(Saved entries)
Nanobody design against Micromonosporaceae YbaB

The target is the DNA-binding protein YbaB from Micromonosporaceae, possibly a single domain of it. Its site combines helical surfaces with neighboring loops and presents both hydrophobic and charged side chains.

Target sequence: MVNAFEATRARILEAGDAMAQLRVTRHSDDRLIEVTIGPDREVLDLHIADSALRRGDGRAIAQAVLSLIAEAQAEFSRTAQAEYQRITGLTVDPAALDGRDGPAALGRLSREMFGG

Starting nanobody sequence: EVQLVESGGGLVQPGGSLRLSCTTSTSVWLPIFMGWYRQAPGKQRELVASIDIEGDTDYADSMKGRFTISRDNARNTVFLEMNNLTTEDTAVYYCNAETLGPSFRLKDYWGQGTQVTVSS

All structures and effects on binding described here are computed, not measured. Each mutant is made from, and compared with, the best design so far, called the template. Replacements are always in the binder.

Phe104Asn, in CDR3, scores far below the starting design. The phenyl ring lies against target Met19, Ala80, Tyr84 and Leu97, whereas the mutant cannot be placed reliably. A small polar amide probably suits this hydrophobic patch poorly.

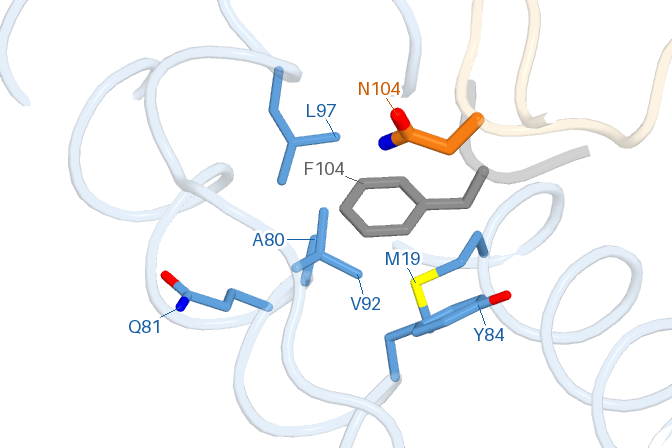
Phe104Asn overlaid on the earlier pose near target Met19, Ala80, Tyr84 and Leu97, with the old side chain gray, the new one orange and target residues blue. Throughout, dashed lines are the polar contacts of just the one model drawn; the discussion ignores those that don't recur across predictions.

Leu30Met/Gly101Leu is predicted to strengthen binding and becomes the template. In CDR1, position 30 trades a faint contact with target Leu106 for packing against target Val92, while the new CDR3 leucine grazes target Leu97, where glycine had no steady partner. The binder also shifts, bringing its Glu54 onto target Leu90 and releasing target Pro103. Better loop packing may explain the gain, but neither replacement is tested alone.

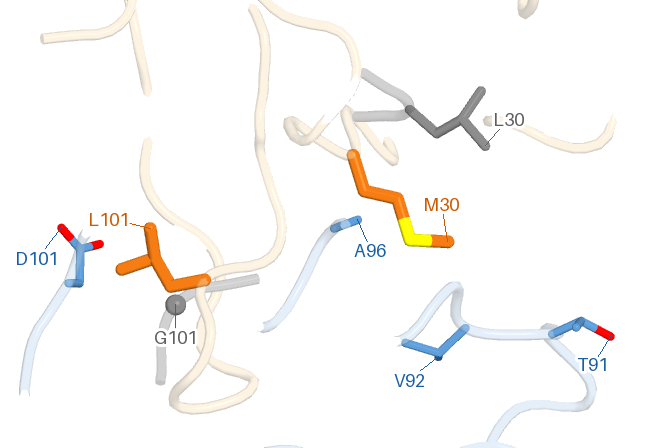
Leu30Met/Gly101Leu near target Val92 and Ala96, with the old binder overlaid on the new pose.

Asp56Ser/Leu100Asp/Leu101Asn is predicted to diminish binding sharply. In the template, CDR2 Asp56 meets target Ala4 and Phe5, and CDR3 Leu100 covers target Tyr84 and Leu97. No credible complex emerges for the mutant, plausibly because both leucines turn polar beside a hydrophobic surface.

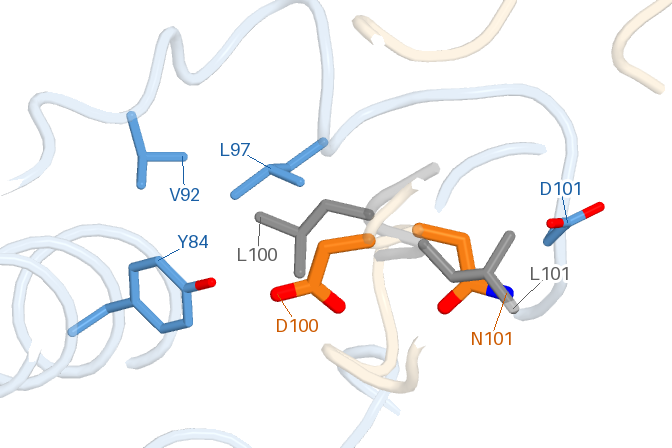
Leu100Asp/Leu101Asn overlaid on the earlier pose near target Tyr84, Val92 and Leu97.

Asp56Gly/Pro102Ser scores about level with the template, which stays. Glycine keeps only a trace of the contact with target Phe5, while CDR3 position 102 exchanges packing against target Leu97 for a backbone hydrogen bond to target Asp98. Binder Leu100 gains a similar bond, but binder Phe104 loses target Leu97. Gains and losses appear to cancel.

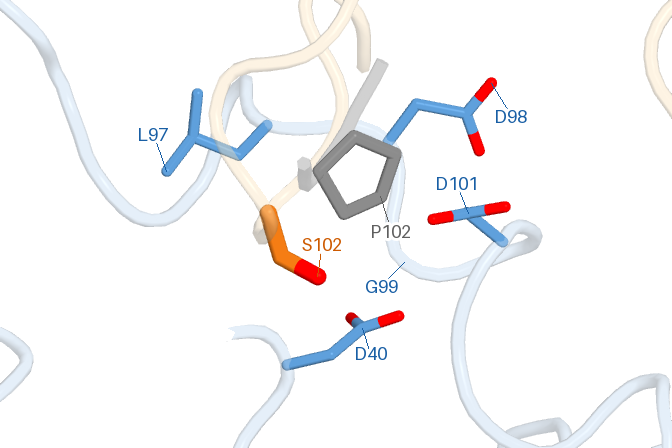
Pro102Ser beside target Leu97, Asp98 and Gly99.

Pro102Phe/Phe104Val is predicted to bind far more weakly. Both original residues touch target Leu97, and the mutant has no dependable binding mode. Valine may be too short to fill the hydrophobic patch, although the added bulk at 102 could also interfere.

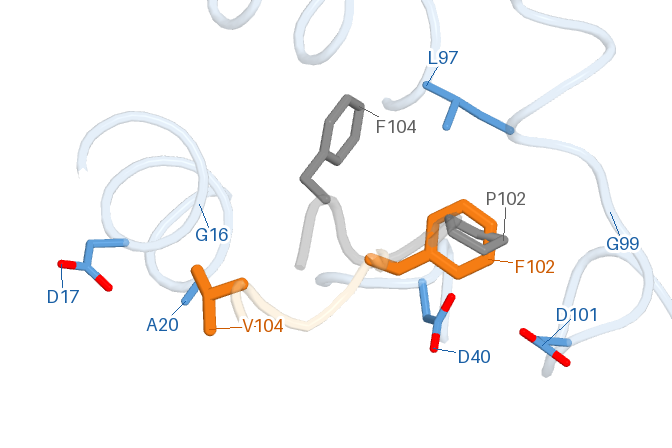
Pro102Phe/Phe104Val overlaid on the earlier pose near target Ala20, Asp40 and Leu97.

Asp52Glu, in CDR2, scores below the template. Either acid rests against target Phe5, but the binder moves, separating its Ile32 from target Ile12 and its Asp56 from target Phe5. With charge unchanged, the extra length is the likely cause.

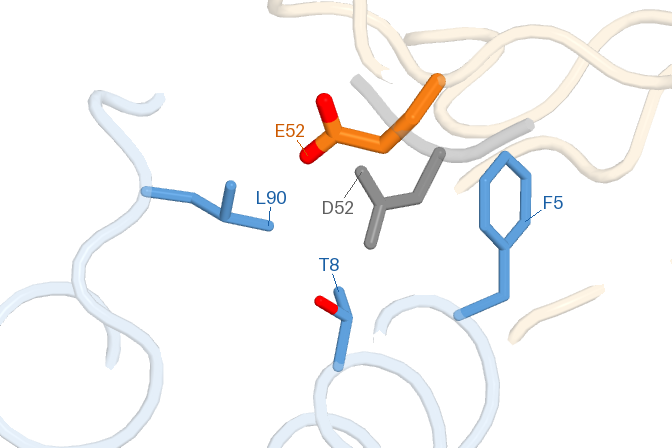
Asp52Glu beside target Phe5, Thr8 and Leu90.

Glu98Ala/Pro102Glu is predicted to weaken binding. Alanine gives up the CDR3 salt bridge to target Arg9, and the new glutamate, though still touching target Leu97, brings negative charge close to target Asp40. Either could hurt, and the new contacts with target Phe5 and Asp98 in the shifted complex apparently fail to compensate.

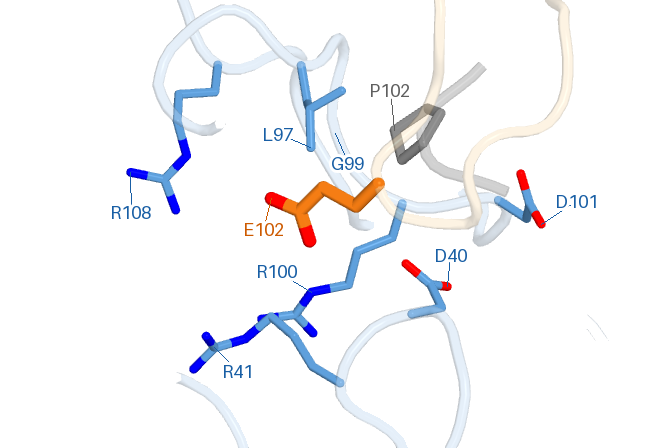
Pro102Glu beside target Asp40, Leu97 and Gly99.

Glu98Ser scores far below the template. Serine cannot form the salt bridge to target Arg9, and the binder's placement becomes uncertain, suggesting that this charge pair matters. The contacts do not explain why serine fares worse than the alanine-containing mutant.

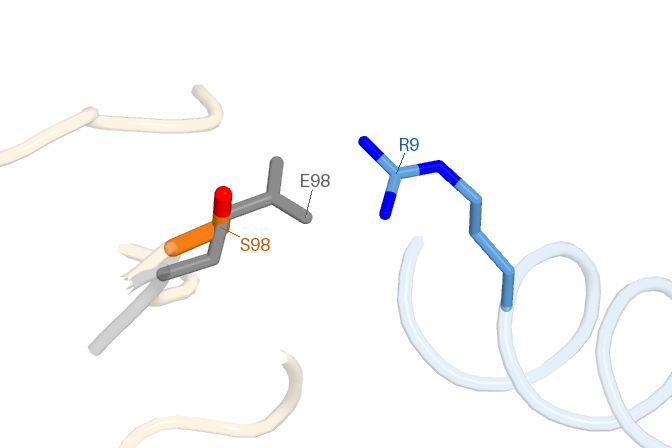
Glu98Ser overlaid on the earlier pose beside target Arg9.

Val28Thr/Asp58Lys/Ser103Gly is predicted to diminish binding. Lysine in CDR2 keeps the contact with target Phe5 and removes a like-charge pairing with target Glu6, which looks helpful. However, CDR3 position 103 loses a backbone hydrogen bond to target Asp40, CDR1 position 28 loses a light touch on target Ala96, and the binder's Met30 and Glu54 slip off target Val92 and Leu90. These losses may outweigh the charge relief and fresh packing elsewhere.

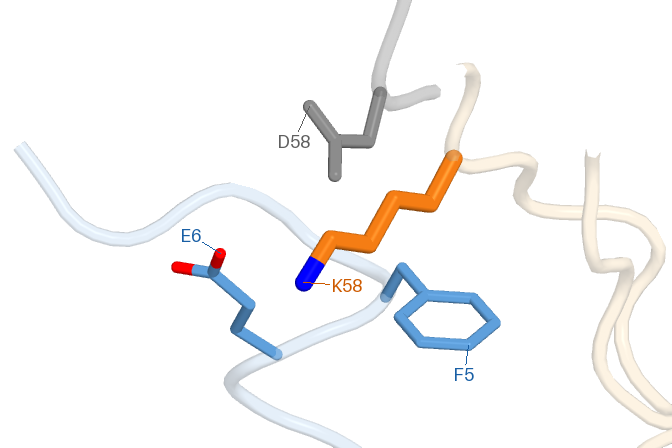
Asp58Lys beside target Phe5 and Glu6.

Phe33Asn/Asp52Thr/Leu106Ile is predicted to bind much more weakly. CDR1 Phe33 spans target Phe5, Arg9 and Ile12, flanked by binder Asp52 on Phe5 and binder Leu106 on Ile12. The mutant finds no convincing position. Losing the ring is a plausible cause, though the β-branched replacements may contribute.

## What is being asked
Search the entries above for "design". Show every line that has it.

## Problem solution
Nanobody design against Micromonosporaceae YbaB
All structures and effects on binding described here are computed, not measured. Each mutant is made from, and compared with, the best design so far, called the template. Replacements are always in the binder.
Phe104Asn, in CDR3, scores far below the starting design. The phenyl ring lies against target Met19, Ala80, Tyr84 and Leu97, whereas the mutant cannot be placed reliably. A small polar amide probably suits this hydrophobic patch poorly.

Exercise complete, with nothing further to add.